How else then can a public prosecutor discontinue a criminal proceeding against an accused yet continue the same against a co-accused, more so when a prima facie has been established against both accused and for whom defence has been called for?
What a prima facie case means would be a tongue twister for laymen. But for want of better words, let’s just reproduce what the courts have said what it is.
“A prima facie case is … one that is sufficient for the accused to be called upon to answer. This, in turn, means that the evidence adduced must be such that it can only be overthrown by evidence in rebuttal. The result is that the force of the evidence adduced must be such that, if unrebutted, it is sufficient to induce the court to believe in the existence of the facts stated in the charge or to consider its existence so probable that a prudent man ought to act upon the supposition that those facts exist or did happen.”

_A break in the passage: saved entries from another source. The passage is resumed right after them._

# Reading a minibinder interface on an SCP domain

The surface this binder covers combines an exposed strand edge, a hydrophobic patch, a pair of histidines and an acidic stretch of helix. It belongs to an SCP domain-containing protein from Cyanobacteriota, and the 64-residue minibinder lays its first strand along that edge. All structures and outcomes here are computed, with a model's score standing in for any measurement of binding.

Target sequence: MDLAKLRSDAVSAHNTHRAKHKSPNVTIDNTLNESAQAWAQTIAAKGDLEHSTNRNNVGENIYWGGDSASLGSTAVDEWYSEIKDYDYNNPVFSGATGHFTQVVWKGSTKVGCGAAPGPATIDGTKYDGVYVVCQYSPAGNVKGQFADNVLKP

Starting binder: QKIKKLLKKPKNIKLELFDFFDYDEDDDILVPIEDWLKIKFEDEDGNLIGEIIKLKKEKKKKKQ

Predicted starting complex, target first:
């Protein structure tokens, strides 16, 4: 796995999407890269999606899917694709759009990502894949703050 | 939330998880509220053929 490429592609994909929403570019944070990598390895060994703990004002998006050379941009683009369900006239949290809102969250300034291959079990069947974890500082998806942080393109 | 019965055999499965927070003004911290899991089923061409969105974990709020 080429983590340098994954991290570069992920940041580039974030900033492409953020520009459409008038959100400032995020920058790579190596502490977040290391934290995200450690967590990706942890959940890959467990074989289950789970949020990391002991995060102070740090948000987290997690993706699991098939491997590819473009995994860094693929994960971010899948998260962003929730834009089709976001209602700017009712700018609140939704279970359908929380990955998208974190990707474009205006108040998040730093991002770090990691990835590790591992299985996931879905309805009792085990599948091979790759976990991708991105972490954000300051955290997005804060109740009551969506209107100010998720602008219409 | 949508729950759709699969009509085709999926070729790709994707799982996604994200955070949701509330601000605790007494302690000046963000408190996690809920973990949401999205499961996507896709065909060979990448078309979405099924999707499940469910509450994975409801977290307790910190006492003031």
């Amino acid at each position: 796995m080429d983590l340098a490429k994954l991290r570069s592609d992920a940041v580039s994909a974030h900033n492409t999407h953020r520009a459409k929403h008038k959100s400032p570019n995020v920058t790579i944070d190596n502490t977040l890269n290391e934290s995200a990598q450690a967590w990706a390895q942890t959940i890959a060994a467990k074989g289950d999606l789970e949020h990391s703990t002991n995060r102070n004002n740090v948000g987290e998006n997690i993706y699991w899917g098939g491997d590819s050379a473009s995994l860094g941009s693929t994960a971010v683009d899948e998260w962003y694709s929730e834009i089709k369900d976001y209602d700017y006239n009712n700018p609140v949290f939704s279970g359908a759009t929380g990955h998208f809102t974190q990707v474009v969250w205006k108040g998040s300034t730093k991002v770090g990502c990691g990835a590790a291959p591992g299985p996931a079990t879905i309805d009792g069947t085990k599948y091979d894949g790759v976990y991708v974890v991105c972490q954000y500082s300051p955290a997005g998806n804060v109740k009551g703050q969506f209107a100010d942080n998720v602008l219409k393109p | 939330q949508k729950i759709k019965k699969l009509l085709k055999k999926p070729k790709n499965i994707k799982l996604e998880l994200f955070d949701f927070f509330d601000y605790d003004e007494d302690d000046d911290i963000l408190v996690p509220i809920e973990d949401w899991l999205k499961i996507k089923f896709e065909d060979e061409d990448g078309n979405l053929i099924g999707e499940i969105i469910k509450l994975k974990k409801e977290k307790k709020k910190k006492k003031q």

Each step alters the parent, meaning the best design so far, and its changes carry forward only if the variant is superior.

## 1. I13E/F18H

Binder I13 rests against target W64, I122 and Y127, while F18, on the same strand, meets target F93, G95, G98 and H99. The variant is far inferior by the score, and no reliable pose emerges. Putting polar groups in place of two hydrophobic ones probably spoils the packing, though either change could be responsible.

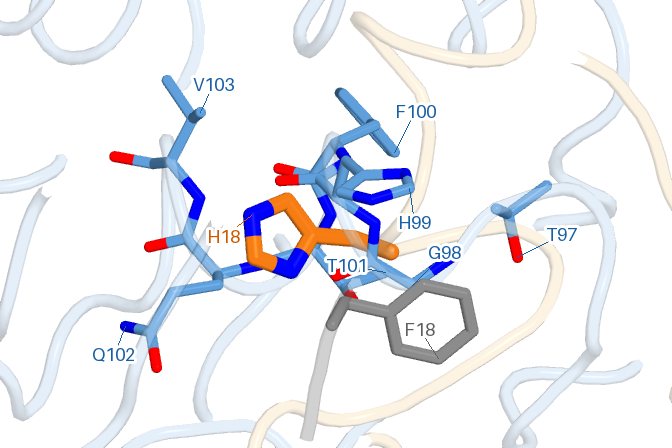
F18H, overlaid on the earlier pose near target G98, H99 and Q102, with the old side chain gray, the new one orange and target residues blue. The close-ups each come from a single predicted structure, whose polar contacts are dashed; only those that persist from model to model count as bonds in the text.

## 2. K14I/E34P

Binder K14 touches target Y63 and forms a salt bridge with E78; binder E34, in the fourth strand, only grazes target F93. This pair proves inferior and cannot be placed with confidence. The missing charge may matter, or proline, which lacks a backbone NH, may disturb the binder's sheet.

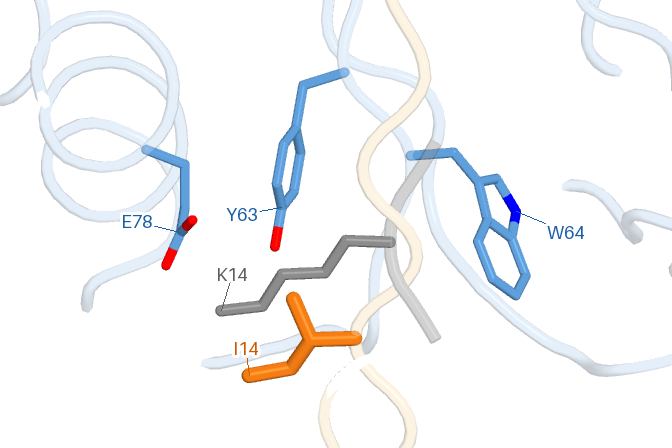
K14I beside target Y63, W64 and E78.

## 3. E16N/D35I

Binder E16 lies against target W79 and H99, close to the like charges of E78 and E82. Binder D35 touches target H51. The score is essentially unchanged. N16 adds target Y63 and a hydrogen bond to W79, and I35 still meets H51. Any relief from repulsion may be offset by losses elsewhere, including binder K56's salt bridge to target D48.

While it is true that the attorney-general has the prerogative to discontinue the prosecution against Siti Aisyah and continue the prosecution of Doan Thi Huong, I would agree with Ramkarpal that particularly when a prima facie case has been found against both of them, the decision to discontinue against one and continue against the other is unprecedented and regrettable.
The decision does not speak well for, and does not bring confidence to, the country’s criminal justice system.
The country had so much hope for confidence to return to the justice system, civil or criminal, after May 9, 2018.
The views expressed here are those of the author/contributor and do not necessarily represent the views of Malaysiakini.